GPT-5.2 Codex is listed under Proprietary. Qwen2-7B-Instruct is listed under Apache 2.0. License labels affect whether you can self-host, redistribute weights, or rely only on hosted APIs, so confirm the upstream license before deployment.

Which is better for vision, GPT-5.2 Codex or Qwen2-7B-Instruct?

GPT-5.2 Codex has the clearer documented vision signal in this comparison. If vision is mission-critical, validate it against the provider endpoint because model-level support and API-level exposure can differ. Use this as a quick comparison signal, then confirm the provider-specific limits before committing to production.

Which is better for multimodal input, GPT-5.2 Codex or Qwen2-7B-Instruct?

GPT-5.2 Codex has the clearer documented multimodal input signal in this comparison. If multimodal input is mission-critical, validate it against the provider endpoint because model-level support and API-level exposure can differ.

Which is better for reasoning mode, GPT-5.2 Codex or Qwen2-7B-Instruct?

GPT-5.2 Codex has the clearer documented reasoning mode signal in this comparison. If reasoning mode is mission-critical, validate it against the provider endpoint because model-level support and API-level exposure can differ.

Which is better for function calling, GPT-5.2 Codex or Qwen2-7B-Instruct?

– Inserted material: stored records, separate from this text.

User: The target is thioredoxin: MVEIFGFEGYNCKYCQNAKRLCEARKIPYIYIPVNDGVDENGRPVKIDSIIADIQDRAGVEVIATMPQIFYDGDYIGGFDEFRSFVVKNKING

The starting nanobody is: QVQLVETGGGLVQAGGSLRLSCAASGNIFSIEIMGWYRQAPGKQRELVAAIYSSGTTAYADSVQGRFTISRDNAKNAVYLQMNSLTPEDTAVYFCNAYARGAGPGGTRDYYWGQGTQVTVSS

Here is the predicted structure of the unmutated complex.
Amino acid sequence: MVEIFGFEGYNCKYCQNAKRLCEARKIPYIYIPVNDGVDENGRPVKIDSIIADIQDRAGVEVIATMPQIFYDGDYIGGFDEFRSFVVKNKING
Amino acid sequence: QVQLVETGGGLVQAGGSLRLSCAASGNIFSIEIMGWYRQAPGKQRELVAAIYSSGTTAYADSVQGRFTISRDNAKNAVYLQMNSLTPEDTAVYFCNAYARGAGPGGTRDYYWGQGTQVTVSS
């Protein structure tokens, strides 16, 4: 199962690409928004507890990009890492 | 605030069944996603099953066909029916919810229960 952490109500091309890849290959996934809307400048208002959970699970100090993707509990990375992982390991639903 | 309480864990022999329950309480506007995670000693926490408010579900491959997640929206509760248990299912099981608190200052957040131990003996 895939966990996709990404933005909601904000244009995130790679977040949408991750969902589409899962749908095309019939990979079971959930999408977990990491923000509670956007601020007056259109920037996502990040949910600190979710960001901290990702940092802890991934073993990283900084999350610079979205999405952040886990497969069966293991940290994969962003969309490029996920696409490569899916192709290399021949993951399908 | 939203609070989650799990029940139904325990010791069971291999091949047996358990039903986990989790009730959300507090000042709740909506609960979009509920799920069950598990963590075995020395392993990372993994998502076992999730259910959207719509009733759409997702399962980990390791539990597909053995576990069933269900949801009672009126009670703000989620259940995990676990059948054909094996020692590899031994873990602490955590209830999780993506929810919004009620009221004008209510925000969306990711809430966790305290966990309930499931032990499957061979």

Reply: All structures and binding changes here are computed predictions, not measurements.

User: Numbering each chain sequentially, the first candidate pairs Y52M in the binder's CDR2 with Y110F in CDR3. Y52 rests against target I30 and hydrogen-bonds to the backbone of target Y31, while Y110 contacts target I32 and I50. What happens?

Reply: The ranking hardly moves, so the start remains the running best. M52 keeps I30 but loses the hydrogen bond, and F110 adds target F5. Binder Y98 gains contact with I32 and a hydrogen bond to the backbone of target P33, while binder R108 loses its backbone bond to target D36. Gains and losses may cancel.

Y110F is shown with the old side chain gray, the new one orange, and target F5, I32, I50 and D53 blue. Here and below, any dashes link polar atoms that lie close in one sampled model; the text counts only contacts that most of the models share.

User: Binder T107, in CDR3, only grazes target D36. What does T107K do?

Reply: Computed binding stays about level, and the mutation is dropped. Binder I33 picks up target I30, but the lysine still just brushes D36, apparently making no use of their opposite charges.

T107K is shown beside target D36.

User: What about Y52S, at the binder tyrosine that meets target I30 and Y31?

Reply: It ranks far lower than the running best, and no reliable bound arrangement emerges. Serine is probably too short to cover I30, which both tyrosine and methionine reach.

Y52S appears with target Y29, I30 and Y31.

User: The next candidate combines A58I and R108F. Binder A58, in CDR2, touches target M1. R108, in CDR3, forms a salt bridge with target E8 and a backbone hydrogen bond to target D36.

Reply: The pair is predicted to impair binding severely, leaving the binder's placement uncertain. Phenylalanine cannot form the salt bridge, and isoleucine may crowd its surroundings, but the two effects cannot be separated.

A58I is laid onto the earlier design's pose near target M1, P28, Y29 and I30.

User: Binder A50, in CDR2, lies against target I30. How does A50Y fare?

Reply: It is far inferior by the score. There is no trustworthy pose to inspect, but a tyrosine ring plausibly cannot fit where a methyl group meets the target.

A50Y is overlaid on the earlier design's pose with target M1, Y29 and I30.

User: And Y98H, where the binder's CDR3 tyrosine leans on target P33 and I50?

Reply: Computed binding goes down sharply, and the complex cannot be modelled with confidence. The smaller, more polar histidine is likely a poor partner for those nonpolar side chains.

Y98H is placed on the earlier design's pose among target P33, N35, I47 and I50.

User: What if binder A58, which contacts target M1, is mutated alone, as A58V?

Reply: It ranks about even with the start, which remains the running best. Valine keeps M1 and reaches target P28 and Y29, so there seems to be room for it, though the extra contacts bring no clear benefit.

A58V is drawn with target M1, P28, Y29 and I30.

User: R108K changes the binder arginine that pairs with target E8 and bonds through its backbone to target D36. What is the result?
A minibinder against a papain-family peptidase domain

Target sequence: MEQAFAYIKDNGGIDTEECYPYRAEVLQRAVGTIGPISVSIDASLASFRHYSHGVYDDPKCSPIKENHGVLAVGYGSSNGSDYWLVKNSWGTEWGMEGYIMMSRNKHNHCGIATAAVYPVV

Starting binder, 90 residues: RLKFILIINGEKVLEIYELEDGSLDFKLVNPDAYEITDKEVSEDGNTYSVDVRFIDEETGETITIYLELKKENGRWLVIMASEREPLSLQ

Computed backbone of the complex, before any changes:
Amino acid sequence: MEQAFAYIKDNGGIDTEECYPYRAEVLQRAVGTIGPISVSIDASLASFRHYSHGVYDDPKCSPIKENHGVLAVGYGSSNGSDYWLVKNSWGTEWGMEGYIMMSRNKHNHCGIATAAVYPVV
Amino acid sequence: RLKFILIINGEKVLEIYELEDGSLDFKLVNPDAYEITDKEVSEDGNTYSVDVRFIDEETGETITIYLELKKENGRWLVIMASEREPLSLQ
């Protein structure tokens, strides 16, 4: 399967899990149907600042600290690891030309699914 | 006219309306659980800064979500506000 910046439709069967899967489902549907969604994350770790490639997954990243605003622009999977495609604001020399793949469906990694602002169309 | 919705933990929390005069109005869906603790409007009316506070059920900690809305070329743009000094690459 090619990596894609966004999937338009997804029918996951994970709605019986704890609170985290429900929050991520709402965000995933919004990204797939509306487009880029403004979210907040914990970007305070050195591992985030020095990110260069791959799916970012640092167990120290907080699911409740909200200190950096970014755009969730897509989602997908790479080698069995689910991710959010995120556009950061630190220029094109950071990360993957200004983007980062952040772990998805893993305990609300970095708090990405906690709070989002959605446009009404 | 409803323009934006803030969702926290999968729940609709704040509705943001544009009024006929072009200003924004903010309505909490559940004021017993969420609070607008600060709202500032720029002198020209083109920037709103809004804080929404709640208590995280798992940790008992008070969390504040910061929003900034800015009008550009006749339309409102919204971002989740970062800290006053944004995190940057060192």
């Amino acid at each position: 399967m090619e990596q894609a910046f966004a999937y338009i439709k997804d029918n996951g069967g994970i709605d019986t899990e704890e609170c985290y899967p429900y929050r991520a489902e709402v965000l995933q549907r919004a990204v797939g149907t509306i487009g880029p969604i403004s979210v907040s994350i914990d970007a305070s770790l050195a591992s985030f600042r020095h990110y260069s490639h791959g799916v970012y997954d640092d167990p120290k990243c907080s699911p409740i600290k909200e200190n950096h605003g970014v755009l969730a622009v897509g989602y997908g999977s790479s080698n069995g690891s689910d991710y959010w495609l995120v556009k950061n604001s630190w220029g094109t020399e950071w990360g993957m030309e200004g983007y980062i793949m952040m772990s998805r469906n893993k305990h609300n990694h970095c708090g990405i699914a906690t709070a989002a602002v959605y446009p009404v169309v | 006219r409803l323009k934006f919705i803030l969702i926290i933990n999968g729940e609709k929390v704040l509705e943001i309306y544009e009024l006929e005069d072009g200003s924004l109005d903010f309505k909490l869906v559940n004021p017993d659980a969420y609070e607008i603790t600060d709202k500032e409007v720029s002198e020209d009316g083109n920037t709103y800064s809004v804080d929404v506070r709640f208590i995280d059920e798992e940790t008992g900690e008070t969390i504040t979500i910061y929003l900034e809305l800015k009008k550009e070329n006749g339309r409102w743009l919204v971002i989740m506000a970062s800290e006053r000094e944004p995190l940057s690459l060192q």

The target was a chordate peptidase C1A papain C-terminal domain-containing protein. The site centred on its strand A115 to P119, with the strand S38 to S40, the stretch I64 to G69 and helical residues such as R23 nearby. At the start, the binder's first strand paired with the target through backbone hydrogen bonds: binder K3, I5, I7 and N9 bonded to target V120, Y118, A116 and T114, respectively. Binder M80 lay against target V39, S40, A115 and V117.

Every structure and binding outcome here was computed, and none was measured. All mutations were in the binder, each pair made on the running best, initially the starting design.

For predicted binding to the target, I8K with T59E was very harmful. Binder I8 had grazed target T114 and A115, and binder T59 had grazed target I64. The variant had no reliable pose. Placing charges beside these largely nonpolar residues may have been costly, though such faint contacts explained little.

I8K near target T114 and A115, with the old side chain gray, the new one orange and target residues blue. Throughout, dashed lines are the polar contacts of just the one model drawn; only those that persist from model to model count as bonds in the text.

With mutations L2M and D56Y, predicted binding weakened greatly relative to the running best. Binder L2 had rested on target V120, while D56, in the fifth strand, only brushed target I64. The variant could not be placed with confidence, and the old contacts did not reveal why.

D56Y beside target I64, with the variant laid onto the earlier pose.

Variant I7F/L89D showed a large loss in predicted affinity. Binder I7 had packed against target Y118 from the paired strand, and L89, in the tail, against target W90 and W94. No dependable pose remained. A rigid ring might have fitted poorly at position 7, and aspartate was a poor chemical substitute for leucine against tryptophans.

GPT-5.2 Codex has the clearer documented function calling signal in this comparison. If function calling is mission-critical, validate it against the provider endpoint because model-level support and API-level exposure can differ.

Where can I run GPT-5.2 Codex and Qwen2-7B-Instruct?

GPT-5.2 Codex is available on Vercel AI Gateway. Qwen2-7B-Instruct is available on NVIDIA NIM. Provider coverage can affect latency, region availability, compliance posture, and fallback options. Use this as a quick comparison signal, then confirm the provider-specific limits before committing to production.

Continue comparing

Last reviewed: 2026-05-22. Data sourced from public model cards and provider documentation.